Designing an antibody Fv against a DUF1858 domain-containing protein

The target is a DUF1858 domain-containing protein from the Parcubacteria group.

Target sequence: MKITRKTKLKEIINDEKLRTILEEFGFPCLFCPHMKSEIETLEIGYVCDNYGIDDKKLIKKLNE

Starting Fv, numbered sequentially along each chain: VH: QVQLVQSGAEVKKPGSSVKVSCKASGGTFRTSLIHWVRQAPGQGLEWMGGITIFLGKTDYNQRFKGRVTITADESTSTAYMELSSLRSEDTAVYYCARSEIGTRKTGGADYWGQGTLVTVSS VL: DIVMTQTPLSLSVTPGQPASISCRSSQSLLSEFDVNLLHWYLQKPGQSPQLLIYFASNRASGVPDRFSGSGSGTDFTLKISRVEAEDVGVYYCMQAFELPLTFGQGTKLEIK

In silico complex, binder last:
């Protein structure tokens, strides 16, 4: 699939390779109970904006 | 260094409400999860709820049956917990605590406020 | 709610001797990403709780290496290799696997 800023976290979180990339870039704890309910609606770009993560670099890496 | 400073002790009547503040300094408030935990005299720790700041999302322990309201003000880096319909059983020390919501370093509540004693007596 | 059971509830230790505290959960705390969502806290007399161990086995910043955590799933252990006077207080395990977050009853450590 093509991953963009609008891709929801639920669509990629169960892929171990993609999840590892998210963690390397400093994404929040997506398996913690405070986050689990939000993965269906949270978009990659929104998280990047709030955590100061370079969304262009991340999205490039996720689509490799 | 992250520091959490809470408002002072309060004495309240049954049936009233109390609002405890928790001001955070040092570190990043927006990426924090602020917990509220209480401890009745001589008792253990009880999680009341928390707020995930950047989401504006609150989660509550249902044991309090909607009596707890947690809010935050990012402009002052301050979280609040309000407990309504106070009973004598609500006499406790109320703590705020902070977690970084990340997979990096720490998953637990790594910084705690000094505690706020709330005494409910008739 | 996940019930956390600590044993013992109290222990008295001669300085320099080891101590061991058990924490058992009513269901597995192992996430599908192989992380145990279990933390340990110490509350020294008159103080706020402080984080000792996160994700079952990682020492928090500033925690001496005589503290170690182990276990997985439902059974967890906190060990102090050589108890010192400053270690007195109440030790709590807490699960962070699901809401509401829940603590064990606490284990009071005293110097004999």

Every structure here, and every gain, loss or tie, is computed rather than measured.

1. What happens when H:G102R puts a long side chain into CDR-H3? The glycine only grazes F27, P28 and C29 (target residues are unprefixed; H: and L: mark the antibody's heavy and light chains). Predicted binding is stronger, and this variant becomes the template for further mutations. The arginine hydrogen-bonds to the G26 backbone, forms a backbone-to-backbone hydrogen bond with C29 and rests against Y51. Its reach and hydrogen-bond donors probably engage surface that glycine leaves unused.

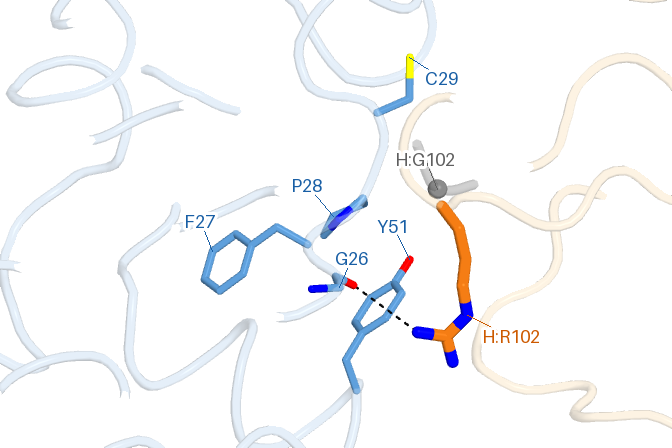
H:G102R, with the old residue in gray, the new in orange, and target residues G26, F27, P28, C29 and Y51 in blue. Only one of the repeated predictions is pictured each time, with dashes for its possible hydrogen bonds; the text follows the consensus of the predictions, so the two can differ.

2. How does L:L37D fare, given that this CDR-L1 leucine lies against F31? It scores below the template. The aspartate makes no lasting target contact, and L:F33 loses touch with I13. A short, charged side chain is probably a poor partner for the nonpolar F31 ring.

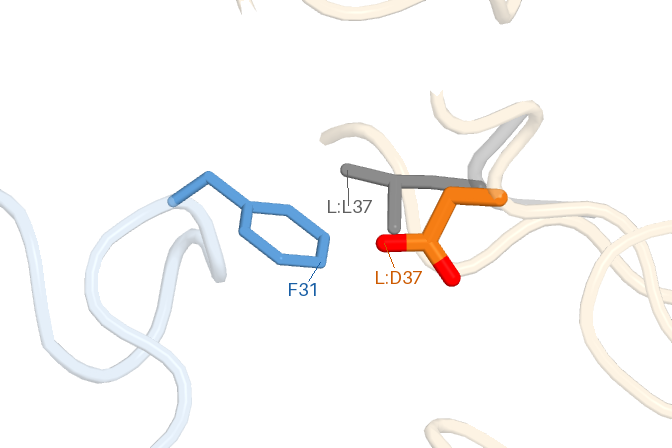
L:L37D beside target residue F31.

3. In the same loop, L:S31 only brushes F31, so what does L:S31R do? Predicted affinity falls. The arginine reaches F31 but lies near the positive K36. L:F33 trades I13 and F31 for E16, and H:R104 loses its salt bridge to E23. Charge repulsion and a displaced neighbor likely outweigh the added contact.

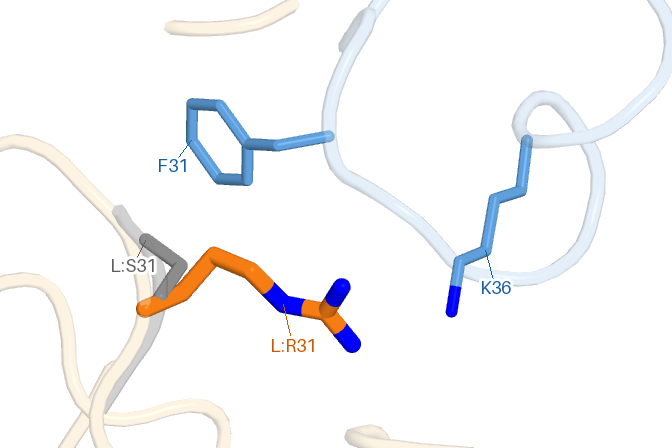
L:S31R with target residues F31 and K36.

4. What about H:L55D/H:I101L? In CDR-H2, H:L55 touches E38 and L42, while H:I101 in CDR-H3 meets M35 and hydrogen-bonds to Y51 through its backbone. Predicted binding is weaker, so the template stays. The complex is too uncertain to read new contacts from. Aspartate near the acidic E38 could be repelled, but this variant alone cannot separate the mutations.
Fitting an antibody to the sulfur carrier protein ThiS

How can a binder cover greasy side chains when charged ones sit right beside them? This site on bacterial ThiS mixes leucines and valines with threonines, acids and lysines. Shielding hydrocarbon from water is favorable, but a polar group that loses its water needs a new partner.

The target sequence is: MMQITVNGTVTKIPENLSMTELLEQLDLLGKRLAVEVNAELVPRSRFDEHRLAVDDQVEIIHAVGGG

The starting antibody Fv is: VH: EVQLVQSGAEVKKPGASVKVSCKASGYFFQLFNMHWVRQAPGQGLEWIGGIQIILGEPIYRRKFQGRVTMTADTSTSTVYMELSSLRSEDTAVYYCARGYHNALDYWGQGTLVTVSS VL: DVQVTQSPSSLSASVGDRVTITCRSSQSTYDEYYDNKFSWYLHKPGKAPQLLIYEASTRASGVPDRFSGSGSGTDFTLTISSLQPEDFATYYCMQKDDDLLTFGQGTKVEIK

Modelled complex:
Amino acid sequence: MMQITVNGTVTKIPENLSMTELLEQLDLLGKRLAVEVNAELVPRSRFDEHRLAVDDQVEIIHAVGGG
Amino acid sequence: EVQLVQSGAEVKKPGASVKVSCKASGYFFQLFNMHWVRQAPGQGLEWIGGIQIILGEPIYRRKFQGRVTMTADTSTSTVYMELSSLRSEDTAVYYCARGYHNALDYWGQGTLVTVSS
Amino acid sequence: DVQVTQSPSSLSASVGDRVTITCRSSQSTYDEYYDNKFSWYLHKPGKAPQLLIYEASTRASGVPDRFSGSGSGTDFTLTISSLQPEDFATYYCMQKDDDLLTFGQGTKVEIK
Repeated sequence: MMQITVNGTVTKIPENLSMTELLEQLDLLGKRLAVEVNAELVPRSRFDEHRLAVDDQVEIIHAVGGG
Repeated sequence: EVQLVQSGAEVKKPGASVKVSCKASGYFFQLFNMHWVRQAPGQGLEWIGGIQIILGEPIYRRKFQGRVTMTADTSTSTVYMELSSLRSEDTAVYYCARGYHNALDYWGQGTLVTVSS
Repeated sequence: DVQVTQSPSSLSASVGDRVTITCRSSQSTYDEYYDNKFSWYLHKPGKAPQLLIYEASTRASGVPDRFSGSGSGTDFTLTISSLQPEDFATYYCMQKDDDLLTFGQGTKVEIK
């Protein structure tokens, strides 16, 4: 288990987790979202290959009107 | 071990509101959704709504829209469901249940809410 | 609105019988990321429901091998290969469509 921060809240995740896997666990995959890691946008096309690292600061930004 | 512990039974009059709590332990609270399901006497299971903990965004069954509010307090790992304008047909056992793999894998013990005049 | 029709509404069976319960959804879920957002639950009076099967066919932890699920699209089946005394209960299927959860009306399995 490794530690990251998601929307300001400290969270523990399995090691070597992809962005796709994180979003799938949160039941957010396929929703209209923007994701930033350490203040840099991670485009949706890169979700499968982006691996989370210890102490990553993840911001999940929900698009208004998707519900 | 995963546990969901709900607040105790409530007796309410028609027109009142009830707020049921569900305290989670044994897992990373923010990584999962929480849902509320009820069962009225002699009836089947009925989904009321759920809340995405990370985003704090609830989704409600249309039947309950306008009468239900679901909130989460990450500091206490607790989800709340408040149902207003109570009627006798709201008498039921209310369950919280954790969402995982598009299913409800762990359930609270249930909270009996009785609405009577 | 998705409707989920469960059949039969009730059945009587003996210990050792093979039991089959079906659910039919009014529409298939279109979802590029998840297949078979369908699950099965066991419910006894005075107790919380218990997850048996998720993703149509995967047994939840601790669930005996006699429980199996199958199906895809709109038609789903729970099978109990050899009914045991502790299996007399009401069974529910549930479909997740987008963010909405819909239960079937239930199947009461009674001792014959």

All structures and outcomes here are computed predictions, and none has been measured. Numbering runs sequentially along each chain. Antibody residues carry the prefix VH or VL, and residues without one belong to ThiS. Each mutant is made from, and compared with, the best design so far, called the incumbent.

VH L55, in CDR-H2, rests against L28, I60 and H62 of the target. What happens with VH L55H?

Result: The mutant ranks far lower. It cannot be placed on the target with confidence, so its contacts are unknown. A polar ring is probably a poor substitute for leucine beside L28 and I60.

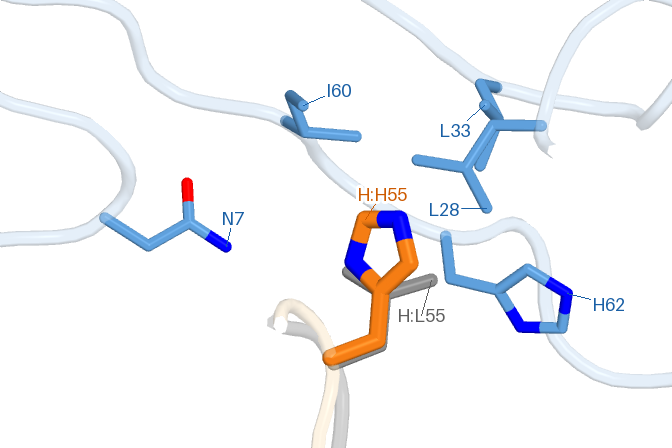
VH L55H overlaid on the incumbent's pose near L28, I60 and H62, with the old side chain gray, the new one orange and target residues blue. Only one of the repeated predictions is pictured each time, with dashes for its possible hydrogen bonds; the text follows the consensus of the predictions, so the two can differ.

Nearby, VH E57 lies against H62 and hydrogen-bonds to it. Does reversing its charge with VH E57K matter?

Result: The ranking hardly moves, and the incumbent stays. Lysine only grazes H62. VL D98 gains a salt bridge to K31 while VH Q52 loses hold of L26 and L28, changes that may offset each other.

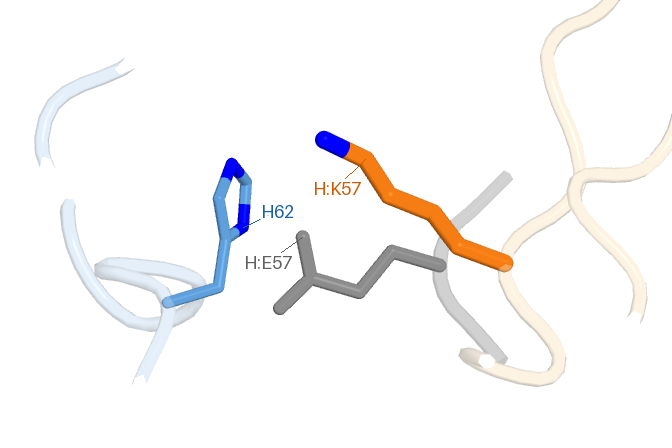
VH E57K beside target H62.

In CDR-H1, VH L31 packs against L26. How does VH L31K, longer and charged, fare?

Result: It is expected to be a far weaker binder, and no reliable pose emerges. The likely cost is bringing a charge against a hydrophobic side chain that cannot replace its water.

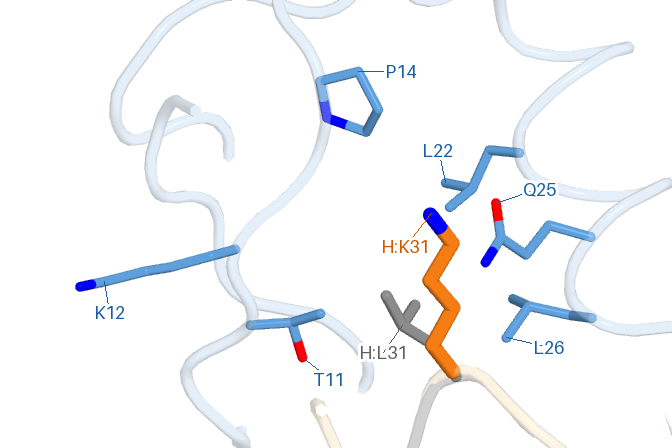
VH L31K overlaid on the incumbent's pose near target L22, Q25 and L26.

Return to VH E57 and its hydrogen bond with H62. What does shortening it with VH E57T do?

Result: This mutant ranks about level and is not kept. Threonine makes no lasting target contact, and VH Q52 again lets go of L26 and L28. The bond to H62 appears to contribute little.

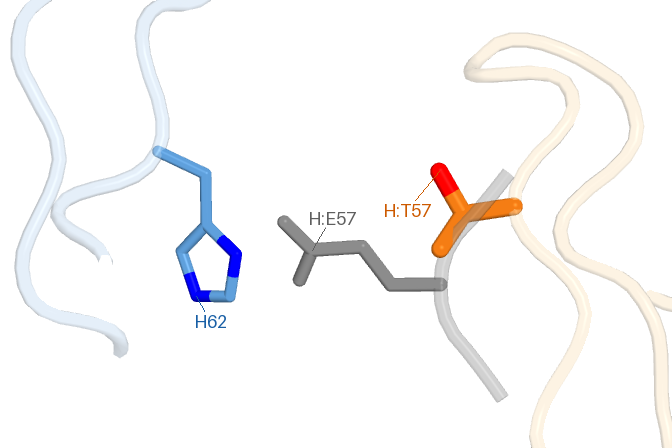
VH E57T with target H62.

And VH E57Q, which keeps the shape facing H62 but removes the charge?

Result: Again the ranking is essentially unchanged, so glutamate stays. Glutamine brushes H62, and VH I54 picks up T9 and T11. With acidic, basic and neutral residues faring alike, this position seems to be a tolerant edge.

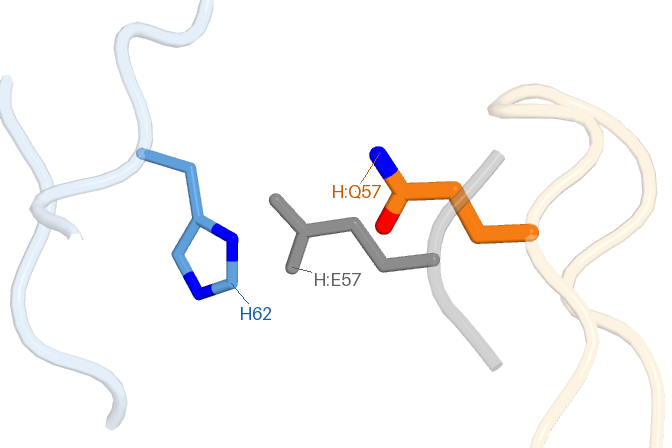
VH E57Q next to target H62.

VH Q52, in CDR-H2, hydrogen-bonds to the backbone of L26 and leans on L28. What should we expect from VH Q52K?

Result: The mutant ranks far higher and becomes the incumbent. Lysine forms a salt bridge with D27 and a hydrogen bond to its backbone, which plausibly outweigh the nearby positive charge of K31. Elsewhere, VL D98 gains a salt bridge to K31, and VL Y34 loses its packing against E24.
================
### What you have to do
Copy exactly the lines from the top of the entries through the line with "In silico complex, binder" in it, please, keeping both ends and adding nothing.

### Exercise response
Designing an antibody Fv against a DUF1858 domain-containing protein

The target is a DUF1858 domain-containing protein from the Parcubacteria group.

Target sequence: MKITRKTKLKEIINDEKLRTILEEFGFPCLFCPHMKSEIETLEIGYVCDNYGIDDKKLIKKLNE

Starting Fv, numbered sequentially along each chain: VH: QVQLVQSGAEVKKPGSSVKVSCKASGGTFRTSLIHWVRQAPGQGLEWMGGITIFLGKTDYNQRFKGRVTITADESTSTAYMELSSLRSEDTAVYYCARSEIGTRKTGGADYWGQGTLVTVSS VL: DIVMTQTPLSLSVTPGQPASISCRSSQSLLSEFDVNLLHWYLQKPGQSPQLLIYFASNRASGVPDRFSGSGSGTDFTLKISRVEAEDVGVYYCMQAFELPLTFGQGTKLEIK

In silico complex, binder last:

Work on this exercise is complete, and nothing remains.